García Alfaro estaba reportada como desaparecida desde el 18 de marzo de 2026. La Fiscalía General de Justicia del Estado de México (FGJEM) fue notificada de su desaparición el 19 de marzo. Según la ficha de búsqueda, fue vista por última vez en la colonia Sierra de Guadalupe, en Tultitlán.
Antes de su muerte, la activista había denunciado amenazas y agresiones en su contra y contra los animales que rescataba. El 9 de marzo de 2026 denunció la muerte de uno de sus perros, hecho que aseguró ocurrió dentro de su propio domicilio. Posteriormente, indicó que los agresores se habrían enterado de la denuncia y acudieron a su casa para asesinar a otro de los animales.
De acuerdo con información publicada por la propia García Alfaro, las amenazas comenzaron en noviembre de 2025. En febrero notificó en redes sociales que fue golpeada por sus agresores. Asimismo, apuntó en publicaciones que sus presuntos asesinos tenían familiares en el Ministerio Público y en la policía municipal de Tultitlán.

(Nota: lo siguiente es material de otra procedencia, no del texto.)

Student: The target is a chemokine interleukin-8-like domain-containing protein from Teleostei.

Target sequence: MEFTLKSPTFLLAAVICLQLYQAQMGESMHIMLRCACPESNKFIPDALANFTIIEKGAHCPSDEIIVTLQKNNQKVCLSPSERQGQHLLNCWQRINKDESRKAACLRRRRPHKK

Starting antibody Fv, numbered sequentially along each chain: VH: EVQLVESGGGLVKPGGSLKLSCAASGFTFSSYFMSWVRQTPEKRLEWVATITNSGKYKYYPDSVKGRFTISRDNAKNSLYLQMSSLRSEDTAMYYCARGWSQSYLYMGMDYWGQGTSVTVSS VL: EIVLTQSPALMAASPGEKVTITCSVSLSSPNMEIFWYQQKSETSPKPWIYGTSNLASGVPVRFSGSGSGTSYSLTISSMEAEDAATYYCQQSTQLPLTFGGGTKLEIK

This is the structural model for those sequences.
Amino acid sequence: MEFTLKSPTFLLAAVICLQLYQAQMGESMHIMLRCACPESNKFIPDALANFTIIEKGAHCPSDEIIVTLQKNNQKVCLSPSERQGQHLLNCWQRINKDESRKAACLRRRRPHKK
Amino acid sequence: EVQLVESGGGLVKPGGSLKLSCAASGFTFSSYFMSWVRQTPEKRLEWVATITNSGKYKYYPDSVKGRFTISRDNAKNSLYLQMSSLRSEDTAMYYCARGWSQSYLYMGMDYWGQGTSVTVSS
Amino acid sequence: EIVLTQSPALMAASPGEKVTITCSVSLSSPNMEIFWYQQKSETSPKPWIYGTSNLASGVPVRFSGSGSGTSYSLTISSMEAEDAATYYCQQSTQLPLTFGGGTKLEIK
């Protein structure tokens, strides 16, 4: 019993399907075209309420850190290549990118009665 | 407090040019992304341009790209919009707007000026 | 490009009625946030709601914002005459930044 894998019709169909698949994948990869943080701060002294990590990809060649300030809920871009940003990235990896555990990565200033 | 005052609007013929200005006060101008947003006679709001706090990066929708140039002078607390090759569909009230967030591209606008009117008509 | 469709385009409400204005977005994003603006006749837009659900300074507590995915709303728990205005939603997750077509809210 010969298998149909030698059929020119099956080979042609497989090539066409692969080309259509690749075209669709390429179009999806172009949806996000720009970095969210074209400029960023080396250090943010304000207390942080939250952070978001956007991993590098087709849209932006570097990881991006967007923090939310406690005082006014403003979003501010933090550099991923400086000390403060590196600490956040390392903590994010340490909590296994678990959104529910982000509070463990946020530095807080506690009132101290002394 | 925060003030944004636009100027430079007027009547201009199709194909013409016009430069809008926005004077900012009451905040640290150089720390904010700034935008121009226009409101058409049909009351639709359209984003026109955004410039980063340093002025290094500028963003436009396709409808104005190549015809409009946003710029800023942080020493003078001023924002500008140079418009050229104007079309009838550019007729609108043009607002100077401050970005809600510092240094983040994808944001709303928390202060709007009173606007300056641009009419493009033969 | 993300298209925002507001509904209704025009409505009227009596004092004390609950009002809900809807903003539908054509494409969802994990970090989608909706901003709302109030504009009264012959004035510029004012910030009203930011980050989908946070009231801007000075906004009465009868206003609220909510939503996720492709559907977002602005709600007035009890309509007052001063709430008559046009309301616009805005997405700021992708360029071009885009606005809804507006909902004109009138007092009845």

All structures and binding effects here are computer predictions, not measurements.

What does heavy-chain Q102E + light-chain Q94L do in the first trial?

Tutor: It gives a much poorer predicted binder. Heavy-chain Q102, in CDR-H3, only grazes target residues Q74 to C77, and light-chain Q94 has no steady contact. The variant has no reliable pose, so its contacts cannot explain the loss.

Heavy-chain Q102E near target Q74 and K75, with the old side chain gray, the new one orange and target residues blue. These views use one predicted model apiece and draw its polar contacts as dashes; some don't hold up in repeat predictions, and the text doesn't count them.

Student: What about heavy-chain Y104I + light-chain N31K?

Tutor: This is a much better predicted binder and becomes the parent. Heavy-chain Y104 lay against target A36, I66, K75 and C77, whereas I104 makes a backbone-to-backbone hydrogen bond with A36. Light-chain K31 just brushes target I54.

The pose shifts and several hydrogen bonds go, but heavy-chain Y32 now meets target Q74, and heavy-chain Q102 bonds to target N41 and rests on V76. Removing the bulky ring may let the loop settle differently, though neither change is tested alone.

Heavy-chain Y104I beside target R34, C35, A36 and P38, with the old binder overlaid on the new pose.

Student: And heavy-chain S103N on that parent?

La activista señaló que era hostigada por un grupo de personas que buscaba que abandonara el terreno donde vivía. Tras su negativa, comenzó a ser seguida y amedrentada, además de que rompieron la chapa de su domicilio. En un video mostró presuntas laceraciones en su rostro y denunció la muerte de algunos de sus animales por presunto envenenamiento.

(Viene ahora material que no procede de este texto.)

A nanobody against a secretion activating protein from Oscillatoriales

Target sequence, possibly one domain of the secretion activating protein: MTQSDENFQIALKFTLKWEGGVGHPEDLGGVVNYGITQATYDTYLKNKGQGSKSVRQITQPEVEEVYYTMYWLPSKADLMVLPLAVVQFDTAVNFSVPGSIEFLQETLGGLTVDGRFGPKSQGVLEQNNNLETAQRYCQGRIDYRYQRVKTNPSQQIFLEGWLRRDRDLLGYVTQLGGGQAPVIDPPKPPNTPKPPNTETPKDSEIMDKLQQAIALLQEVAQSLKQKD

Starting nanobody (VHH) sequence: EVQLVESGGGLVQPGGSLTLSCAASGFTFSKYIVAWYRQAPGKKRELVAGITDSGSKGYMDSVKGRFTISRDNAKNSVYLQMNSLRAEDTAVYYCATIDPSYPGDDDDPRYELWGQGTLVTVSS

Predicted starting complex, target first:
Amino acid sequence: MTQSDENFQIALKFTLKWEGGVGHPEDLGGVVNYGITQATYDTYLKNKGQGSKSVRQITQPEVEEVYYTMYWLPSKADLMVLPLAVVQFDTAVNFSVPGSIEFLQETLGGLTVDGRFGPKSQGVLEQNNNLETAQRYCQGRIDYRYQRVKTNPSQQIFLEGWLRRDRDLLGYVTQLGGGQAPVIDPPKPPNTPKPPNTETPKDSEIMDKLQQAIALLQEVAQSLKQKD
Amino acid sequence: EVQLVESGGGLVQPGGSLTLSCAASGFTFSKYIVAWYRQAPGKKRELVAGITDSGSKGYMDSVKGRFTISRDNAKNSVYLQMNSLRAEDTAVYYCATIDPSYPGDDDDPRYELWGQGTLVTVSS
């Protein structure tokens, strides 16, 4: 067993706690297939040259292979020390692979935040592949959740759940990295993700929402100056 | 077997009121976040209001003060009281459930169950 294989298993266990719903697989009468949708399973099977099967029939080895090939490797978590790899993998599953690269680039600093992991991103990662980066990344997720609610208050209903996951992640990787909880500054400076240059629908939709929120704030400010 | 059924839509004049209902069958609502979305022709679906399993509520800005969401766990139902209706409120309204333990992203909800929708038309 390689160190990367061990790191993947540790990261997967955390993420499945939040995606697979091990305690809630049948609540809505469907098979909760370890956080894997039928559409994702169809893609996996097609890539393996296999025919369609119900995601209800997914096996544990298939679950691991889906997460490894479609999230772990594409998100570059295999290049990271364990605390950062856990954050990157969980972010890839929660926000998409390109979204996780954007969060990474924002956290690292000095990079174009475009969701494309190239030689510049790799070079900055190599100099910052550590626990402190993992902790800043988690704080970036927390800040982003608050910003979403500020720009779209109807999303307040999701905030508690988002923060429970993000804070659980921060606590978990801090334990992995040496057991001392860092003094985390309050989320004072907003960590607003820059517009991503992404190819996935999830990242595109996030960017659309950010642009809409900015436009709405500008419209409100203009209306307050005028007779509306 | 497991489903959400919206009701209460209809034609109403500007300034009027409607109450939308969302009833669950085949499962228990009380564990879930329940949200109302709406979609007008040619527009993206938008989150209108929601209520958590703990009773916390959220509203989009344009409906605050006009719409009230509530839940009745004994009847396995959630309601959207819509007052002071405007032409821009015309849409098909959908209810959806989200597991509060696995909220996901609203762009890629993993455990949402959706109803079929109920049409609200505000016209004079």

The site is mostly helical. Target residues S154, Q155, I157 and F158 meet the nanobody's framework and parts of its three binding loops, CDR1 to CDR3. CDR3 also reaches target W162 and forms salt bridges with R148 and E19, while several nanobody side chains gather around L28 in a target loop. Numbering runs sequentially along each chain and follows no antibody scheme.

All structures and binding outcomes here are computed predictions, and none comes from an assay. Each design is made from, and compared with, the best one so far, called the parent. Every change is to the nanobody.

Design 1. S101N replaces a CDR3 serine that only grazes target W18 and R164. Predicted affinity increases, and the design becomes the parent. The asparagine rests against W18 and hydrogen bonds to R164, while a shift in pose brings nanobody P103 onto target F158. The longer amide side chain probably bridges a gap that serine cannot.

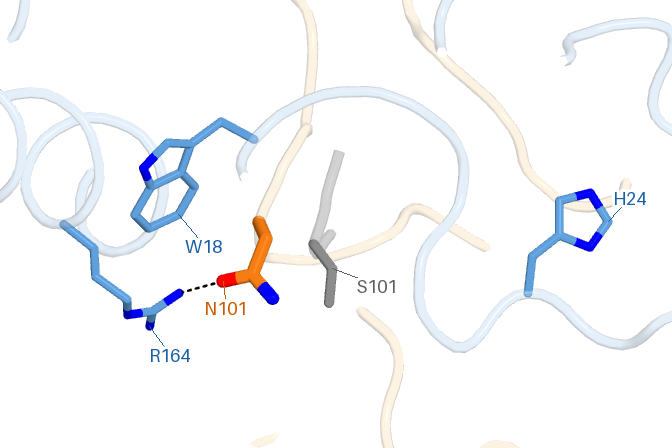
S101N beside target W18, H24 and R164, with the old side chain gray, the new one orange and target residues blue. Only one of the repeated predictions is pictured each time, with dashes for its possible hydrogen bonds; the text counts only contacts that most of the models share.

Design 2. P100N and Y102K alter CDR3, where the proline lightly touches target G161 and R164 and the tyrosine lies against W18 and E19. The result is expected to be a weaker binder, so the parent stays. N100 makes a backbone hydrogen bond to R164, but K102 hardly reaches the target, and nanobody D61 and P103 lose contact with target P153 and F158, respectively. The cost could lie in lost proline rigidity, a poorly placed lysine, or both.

Desde el 14 de noviembre de 2024, García Alfaro había iniciado un proceso legal ante la FGJEM. Contaba con una predenuncia con número de control interno CAJ/CAT/00/CAT/184/119207/24/11, a la cual se le daba seguimiento. “Yo solo espero que de verdad me puedan ayudar para no terminar siendo un número más y mis perritos no terminen siendo víctimas de estos delincuentes asesinos”, expresó en una declaración previa.
Sobre la muerte de sus animales, la rescatista manifestó: “Me la mataron y nadie nos ayudó, porque pensaron que yo mentía, que yo solo quería lucrar y miren, yo decía la verdad y uno más; ya van tres”. Actualmente, colectivos contra el maltrato animal exigen que se investigue su caso.